Adding to the complexity is a subtle but impactful shift in the oil-processing industry: a transition away from higher-yielding seeds toward soybeans. This adjustment is already limiting potential growth in overall vegetable oil supply and can only be offset—partially—through price mechanisms that boost production incentives while curbing demand.


Animal fats, meanwhile, tell a different story. Less responsive to price movements, the supply of tallow and lard hinges more on meat sector dynamics than on oil markets. High prices have enabled more efficient extraction from carcass rendering, leading to an above-average increase in beef tallow production—estimated at 0.2 to 0.3 million tons this season. Yet, demand for tallow remains robust, pushing market prices higher as a form of consumption control.


Despite these supply-side challenges, consumption is not letting up. Global demand for oils and fats is growing at an accelerated pace of 3–4% this season—outstripping supply gains and applying upward pressure on prices.
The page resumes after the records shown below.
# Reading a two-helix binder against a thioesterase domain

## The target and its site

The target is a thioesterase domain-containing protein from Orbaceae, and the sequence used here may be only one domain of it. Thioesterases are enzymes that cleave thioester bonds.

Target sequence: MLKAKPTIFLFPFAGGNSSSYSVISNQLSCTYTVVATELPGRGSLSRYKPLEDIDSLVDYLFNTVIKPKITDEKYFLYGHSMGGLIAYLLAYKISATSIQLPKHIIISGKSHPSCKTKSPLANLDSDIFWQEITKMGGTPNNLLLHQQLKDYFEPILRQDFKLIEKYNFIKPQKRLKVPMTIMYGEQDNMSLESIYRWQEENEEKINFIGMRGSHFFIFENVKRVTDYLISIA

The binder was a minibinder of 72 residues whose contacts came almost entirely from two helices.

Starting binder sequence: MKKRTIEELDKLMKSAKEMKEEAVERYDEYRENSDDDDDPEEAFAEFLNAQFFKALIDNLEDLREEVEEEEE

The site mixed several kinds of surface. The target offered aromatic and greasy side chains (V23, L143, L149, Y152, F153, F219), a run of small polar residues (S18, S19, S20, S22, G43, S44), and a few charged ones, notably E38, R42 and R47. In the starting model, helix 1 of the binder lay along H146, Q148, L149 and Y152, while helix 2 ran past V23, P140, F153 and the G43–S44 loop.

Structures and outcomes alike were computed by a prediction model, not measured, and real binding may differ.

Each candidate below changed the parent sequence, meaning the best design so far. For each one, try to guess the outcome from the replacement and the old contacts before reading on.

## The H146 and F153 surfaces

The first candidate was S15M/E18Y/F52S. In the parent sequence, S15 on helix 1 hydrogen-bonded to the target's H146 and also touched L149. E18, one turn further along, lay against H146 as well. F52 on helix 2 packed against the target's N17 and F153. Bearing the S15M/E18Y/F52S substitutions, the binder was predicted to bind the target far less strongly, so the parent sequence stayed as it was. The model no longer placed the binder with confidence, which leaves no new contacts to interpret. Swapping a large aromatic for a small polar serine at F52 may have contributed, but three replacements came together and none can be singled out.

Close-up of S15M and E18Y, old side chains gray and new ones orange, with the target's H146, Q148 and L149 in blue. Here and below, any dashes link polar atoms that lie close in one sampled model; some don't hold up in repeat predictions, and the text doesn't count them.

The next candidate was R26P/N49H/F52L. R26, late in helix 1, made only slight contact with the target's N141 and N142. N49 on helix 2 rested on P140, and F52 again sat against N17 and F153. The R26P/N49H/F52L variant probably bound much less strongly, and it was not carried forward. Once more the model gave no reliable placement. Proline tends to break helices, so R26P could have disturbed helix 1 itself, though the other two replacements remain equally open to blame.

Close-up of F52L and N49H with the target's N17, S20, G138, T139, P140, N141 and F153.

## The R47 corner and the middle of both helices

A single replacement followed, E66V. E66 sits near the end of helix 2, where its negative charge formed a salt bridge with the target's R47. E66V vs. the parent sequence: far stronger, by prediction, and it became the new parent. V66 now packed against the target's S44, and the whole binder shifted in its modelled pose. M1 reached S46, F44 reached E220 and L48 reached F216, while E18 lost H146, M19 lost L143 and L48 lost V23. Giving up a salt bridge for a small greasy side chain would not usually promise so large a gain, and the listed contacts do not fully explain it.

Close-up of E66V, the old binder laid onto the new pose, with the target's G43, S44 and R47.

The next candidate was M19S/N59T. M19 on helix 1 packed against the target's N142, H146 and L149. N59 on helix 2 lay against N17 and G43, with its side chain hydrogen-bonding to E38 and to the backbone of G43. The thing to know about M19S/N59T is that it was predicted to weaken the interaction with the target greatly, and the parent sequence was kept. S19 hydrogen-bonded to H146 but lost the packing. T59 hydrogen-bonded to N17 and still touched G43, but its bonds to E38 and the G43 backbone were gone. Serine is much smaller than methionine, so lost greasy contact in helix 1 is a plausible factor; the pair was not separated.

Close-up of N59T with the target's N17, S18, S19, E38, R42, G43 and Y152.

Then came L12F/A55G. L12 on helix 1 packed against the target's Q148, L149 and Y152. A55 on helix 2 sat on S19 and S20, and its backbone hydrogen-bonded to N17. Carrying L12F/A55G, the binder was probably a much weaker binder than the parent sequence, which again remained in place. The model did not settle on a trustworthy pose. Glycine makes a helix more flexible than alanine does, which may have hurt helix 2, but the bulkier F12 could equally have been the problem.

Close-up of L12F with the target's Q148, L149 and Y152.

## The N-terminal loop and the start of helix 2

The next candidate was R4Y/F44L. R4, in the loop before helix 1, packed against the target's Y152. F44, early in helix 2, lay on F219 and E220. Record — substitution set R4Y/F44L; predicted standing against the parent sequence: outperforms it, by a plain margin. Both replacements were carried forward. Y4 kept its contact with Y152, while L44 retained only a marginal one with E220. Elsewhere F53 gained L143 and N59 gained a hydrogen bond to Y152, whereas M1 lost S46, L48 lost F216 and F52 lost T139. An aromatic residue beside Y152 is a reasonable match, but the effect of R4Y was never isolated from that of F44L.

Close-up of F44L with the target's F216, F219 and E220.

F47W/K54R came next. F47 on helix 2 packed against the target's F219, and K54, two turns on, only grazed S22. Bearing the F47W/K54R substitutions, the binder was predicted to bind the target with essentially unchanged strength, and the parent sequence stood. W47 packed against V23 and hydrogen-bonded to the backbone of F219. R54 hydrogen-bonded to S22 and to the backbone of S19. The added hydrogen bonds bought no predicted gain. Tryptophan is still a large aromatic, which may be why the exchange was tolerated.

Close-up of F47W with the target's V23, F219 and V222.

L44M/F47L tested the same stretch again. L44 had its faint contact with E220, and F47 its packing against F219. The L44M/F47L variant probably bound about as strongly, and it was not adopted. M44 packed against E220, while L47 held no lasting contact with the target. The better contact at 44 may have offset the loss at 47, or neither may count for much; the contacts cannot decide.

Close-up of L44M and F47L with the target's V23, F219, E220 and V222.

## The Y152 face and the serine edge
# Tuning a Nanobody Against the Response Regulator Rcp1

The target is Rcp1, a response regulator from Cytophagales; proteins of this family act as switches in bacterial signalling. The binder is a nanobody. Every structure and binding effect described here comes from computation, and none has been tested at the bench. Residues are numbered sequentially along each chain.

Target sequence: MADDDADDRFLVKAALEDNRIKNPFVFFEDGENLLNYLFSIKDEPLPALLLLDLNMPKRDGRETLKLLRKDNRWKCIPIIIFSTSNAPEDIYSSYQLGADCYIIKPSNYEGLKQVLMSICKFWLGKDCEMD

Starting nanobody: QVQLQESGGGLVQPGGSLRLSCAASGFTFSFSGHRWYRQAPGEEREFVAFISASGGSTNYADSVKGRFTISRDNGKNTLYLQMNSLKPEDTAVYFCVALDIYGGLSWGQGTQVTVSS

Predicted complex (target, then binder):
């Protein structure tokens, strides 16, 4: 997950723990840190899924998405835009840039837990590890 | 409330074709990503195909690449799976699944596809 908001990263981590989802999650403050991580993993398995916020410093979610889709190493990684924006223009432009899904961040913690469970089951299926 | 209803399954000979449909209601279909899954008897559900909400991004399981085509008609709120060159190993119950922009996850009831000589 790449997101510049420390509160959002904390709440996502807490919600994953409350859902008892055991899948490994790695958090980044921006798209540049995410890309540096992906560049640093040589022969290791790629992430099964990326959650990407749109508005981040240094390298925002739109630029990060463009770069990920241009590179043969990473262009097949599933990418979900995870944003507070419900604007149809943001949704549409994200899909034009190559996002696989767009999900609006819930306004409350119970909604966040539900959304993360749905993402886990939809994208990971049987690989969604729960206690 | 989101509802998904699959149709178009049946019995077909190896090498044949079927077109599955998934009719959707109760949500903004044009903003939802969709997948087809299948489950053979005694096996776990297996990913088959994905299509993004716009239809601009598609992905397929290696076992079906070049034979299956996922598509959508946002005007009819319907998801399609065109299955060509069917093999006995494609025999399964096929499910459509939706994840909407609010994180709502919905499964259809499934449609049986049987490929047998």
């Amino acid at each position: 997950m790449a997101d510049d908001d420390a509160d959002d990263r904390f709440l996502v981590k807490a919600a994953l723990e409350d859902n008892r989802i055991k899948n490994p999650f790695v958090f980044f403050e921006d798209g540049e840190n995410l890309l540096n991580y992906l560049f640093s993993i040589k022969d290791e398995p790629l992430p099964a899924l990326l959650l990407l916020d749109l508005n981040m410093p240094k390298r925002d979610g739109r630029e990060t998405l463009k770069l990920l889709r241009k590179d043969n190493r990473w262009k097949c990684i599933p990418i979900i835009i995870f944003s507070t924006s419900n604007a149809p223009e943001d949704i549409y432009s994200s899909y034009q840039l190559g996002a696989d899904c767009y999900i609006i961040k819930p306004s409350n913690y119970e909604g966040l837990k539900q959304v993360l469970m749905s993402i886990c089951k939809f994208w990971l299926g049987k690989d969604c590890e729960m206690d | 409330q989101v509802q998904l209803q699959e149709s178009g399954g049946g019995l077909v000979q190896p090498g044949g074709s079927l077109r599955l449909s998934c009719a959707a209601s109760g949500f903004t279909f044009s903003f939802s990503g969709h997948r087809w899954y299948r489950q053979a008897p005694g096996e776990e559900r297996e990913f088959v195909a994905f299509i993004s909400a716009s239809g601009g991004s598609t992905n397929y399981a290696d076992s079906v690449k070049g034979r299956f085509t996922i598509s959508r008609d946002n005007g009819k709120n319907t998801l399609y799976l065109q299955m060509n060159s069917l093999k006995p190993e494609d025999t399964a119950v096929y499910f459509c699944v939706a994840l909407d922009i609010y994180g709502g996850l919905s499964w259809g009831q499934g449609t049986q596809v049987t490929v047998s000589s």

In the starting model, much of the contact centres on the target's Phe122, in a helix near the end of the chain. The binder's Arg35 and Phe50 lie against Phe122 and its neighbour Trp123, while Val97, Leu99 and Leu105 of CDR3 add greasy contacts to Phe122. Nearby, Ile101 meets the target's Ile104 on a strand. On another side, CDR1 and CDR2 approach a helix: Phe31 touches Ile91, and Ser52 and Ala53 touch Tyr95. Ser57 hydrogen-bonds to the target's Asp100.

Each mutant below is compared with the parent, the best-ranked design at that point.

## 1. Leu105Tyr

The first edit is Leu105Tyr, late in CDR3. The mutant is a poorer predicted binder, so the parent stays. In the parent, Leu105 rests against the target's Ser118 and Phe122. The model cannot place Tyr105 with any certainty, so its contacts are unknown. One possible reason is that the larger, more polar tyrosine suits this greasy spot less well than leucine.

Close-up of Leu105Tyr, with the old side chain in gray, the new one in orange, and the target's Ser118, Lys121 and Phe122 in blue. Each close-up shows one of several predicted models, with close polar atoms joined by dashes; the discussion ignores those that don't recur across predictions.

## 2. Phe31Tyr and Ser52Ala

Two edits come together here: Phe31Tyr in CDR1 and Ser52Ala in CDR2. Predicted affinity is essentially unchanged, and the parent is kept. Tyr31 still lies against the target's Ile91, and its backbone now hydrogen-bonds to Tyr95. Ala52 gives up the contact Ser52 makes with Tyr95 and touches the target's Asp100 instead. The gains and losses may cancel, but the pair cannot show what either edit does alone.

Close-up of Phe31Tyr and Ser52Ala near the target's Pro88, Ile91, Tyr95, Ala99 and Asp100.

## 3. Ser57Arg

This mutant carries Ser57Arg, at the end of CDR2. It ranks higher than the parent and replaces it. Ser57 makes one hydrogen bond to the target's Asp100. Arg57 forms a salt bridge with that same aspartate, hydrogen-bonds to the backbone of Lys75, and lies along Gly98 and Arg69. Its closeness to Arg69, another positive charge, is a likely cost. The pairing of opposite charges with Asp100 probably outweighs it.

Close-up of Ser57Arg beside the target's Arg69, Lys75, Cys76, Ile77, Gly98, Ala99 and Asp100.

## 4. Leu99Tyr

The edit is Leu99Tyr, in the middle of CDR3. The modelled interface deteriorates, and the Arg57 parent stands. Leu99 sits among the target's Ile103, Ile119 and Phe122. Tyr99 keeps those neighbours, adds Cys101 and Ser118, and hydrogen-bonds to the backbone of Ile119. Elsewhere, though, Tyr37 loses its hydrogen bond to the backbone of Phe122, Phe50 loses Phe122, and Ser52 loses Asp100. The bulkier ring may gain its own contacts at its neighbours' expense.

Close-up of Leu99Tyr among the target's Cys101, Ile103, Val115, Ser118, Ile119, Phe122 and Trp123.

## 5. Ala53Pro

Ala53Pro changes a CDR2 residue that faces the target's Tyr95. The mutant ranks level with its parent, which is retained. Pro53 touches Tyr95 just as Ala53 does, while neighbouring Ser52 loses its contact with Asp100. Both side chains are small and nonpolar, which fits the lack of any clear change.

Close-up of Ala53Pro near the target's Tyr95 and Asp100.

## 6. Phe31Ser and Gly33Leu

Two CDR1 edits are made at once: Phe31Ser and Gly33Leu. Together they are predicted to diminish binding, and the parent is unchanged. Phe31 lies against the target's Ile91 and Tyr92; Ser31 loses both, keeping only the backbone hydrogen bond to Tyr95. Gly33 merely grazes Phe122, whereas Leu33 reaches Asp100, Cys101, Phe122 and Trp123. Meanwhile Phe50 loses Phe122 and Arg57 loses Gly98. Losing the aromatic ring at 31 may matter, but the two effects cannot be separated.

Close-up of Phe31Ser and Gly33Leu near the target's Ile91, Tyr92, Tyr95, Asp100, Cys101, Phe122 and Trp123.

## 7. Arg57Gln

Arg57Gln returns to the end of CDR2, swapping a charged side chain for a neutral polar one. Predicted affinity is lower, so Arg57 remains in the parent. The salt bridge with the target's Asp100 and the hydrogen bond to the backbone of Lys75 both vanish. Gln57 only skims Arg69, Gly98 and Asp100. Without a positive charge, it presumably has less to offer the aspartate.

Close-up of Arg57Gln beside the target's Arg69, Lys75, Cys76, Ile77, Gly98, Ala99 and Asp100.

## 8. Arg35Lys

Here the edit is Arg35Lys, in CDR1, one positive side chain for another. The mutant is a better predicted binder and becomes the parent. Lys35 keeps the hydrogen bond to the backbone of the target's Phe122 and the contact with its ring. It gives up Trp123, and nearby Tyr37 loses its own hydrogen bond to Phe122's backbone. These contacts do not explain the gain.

Earlier in the season, prices of major vegetable oils remained subdued due to sluggish import demand and an unexpected export surge of sunflower oil. However, this temporary deflationary trend is unlikely to hold.


From 2003/04 to 2023/24: The Changing Landscape

Over the past two decades, the structure of global oil and fat production has undergone notable transformation. In 2003/04, global production stood at just 130.8 million tons. Palm oil then accounted for 23.1% of the mix, compared to 31.5% today—a clear marker of its meteoric rise. Soybean oil, relatively stable at around 23.5–23.9%, has remained a consistent pillar. However, "other oils and fats," which once represented over 30% of global output, now comprise only 19.1%, reflecting a consolidation of supply into fewer, high-volume oil types.


This narrowing of the global oil base has made the market more sensitive to regional production shocks, particularly in Southeast Asia (for palm oil), South America (for soybean oil), and the Black Sea region (for sunflower and rapeseed oil).


As the 2023/24 season progresses, market participants will be watching closely. Will supply chain flexibility and pricing mechanisms be enough to ease the growing pressure on stocks? Or are we heading toward a new equilibrium—marked by tighter markets, higher prices, and increased volatility?


In either scenario, one conclusion is becoming harder to ignore: the global edible oil sector may be entering a post-boom phase. And what follows next will be defined not just by production figures, but by how resilient—and adaptable—this $200 billion market really is.